天还没亮透,街上已经满是喧嚣。
一辆辆装饰得流光溢彩的马车,载着一个个满面红光、眼神里闪烁着贪婪与野心的商贾,正迫不及待地朝着工部的方向汇集而去。他们高声谈笑着,唾沫横飞地讨论着“水泥专利”、“特许经营”、“迎宾大道”、“苏宁直道”这些新鲜又刺激的词汇。
那一张张兴奋到扭曲的脸,在徐天德看来,比冬日里最凛冽的寒风还要刺骨。
昨天,《大圣日报》的号外如雪片般洒满京城,那位高坐云端的天子,用一种他们完全无法理解的方式,将一场原本属于扬州和苏州的“神仙打架”,变成了一场席卷整个江南的商业狂潮。
“朕,全都要!”
这四个字,配上那副天女散花般洒下“机遇”的嚣张漫画,像一记响亮的耳光,狠狠抽在了所有自以为是的勋贵脸上。

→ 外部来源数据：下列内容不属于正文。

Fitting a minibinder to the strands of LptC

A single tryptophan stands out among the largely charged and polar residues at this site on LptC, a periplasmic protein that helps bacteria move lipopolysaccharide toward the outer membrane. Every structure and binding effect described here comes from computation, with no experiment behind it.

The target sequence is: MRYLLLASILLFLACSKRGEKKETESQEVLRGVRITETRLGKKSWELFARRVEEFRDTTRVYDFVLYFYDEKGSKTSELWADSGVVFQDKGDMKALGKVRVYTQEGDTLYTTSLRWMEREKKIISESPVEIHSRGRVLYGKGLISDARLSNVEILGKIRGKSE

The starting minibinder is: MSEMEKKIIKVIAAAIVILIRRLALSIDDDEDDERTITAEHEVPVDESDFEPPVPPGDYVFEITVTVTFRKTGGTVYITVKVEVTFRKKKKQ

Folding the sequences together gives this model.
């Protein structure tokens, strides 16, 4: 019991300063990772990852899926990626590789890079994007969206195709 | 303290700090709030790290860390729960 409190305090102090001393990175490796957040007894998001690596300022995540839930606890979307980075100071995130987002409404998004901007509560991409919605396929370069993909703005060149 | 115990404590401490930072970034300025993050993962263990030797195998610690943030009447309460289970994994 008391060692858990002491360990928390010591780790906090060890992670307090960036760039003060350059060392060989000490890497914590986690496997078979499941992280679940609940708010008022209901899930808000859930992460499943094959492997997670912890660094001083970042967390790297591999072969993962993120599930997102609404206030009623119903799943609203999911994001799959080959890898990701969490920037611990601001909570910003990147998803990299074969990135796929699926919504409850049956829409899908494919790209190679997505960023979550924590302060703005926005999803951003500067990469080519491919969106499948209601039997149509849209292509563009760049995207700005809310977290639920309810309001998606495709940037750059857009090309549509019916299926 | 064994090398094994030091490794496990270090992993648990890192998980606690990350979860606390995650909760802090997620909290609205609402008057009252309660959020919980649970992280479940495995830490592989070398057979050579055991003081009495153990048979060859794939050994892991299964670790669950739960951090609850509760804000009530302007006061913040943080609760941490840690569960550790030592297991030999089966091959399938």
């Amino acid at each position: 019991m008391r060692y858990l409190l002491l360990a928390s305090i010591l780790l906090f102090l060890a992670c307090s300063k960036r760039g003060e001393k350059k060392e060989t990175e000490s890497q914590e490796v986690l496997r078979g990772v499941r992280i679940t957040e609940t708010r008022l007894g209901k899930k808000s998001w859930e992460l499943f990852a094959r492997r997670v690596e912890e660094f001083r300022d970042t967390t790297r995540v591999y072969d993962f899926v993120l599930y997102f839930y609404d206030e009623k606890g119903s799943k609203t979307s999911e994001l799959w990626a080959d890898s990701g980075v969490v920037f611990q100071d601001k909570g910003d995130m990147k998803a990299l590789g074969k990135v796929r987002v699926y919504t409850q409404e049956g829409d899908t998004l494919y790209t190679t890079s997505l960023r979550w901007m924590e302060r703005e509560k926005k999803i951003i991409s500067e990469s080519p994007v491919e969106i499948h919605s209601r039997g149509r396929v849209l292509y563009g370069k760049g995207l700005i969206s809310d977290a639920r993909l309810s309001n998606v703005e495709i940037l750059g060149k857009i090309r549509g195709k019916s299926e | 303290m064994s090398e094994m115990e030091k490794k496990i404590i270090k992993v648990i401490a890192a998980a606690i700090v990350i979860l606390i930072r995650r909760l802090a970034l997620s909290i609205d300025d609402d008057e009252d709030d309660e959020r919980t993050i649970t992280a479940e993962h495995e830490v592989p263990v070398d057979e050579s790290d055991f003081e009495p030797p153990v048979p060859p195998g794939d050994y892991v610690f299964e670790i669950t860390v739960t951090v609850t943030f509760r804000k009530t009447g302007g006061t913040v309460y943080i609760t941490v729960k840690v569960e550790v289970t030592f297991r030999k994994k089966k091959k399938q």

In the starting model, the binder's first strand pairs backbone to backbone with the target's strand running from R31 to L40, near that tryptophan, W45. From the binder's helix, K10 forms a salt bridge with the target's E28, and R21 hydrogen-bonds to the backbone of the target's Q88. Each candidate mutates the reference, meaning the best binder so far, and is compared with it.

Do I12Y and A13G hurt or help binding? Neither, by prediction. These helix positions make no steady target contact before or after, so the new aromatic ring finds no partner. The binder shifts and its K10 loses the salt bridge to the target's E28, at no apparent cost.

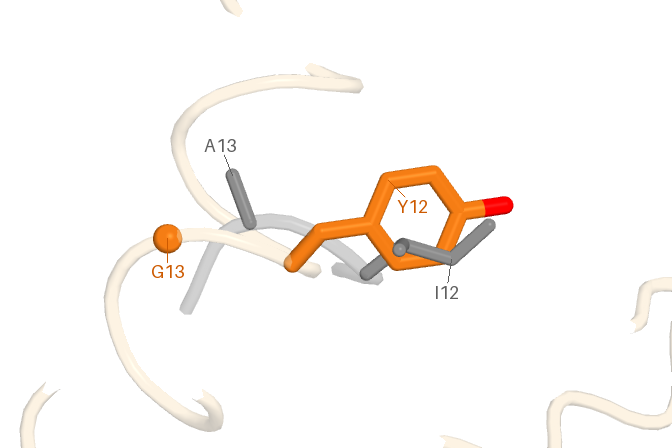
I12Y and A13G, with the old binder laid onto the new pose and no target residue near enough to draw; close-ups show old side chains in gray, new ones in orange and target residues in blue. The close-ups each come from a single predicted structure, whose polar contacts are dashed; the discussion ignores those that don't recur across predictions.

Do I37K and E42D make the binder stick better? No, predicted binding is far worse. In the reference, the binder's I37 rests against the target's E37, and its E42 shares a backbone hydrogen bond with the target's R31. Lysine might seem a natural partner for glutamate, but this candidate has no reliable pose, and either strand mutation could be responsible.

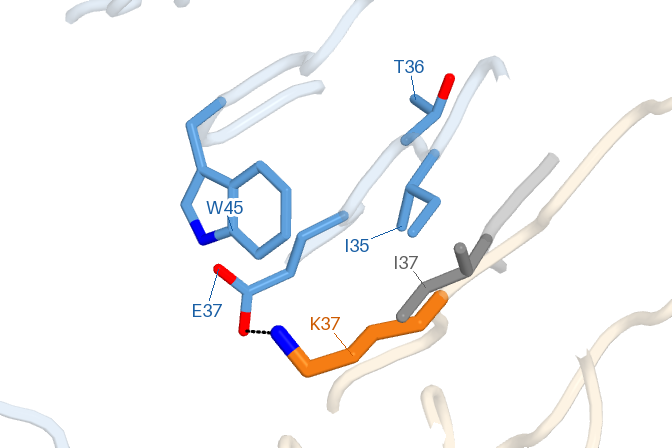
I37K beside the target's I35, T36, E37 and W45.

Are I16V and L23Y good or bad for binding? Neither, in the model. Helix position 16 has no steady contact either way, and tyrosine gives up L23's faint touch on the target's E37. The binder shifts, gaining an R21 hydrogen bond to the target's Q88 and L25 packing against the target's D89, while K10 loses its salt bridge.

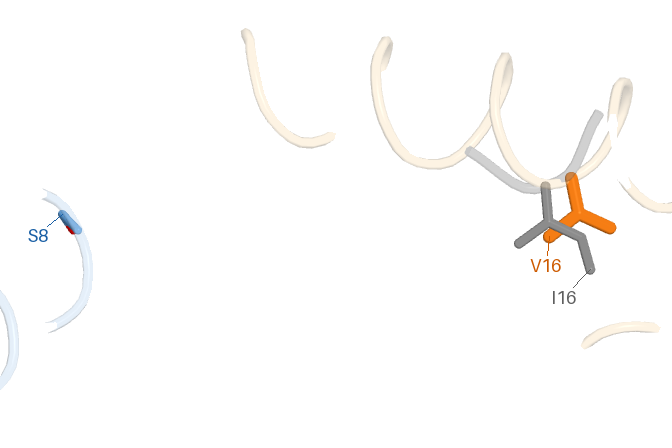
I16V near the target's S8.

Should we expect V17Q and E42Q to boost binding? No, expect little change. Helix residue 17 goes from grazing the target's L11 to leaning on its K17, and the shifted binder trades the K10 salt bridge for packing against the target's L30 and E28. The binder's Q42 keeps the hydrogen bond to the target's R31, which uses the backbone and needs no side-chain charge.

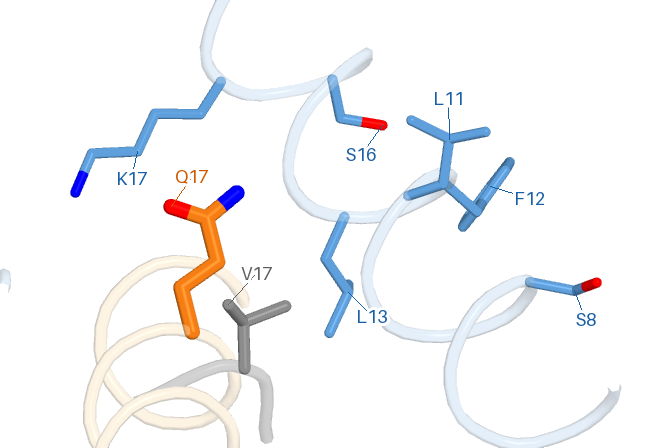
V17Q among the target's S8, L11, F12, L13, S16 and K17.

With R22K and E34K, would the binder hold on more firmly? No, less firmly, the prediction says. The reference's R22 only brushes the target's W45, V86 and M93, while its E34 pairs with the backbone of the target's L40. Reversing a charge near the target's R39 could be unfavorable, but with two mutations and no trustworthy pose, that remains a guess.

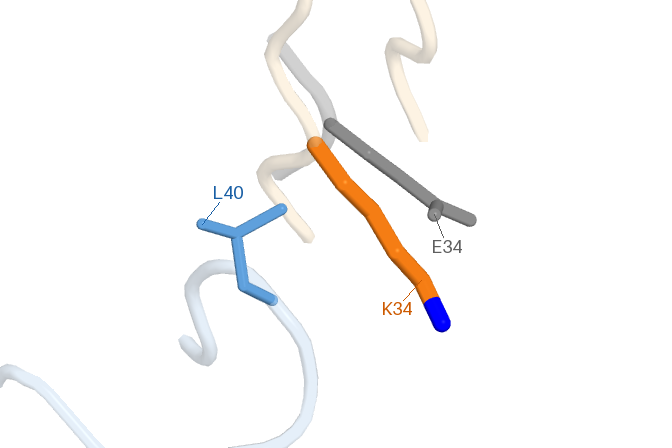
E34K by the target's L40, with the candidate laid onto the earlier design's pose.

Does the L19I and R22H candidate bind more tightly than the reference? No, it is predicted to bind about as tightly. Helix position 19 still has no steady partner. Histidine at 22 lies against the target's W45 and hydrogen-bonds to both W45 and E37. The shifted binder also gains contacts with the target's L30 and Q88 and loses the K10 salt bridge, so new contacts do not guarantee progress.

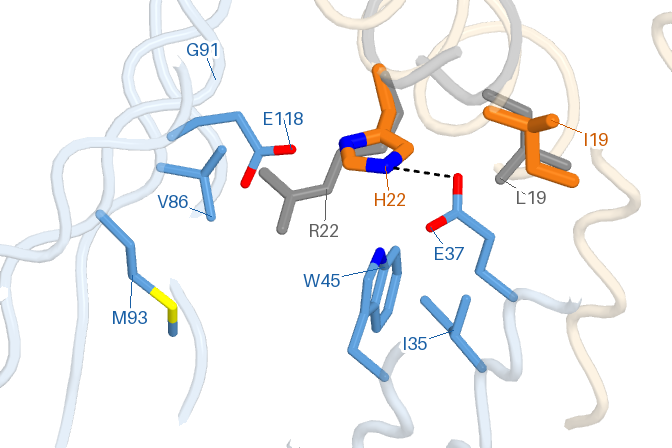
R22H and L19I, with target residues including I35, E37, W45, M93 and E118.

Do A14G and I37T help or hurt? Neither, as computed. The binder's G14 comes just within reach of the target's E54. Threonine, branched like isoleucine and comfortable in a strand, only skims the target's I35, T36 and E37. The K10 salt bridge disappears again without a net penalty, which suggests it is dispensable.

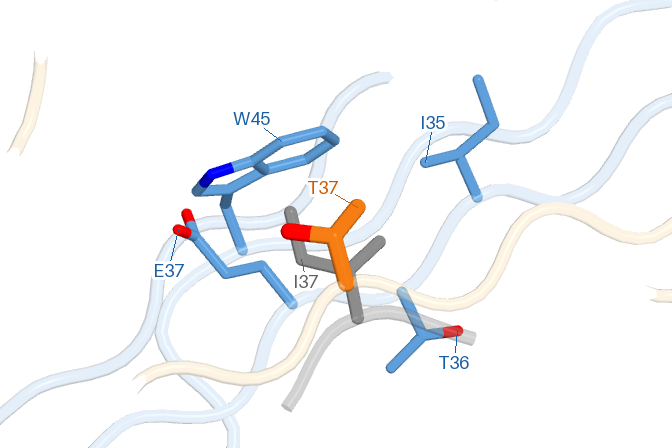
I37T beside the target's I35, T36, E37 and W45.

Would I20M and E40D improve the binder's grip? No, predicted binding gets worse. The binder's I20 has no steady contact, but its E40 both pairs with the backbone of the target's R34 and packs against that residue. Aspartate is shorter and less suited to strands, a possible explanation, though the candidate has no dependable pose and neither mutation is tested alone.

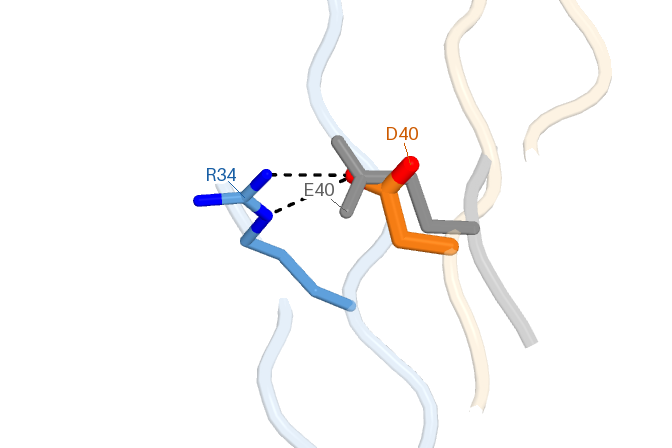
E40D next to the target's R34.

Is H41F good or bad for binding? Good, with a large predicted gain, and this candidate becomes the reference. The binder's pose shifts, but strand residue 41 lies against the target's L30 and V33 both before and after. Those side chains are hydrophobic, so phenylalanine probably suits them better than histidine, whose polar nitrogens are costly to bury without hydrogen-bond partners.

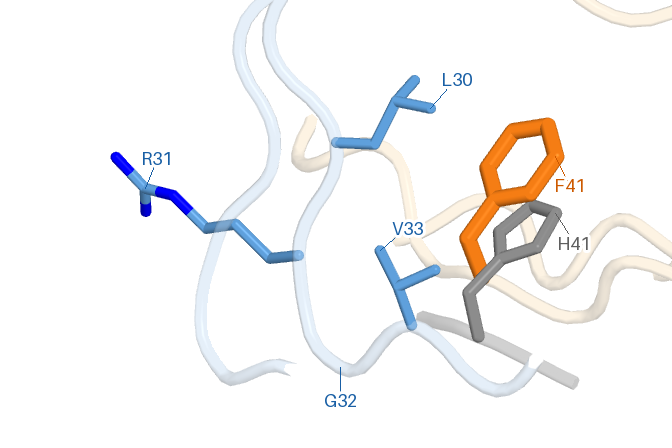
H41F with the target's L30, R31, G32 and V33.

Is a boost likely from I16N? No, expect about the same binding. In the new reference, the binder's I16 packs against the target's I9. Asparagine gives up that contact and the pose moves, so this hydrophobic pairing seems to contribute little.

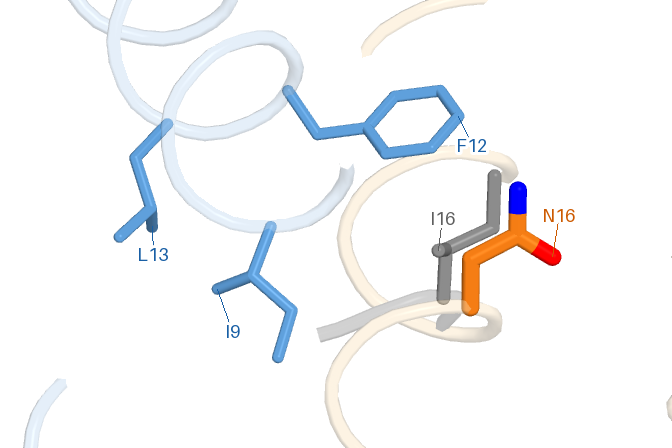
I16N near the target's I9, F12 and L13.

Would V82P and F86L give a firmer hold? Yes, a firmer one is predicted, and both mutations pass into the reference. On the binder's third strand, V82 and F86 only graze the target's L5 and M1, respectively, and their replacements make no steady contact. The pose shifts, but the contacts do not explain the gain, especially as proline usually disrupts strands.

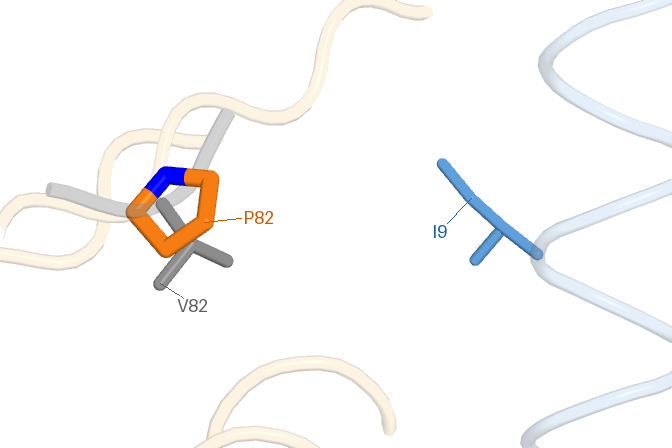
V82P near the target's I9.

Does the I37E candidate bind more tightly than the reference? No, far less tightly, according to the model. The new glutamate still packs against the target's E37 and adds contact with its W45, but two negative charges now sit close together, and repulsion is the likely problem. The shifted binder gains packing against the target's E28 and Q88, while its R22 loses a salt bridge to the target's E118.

他们本以为可以坐山观虎斗,甚至在关键时刻下场,利用自己的人脉和政治影响力分一杯羹。
可皇帝根本没给他们这个机会。
他直接掀了桌子,然后告诉所有人,谁有本事,谁就自己来抢食吃。
这是一个阳谋,一个赤裸裸到不加任何掩饰的阳谋。
“国公爷,我们……我们是不是想错了?”一个略显肥胖的中年男人,诚意伯刘宗,脸色煞白地凑了过来,声音里带着哭腔,“我们一直以为,那‘京南直道’既然以‘京南’为名,终点必然是我们金陵。所以才想着稳坐钓鱼台,让他们扬州和苏州先去争个头破血流,我们最后再来收拾残局。”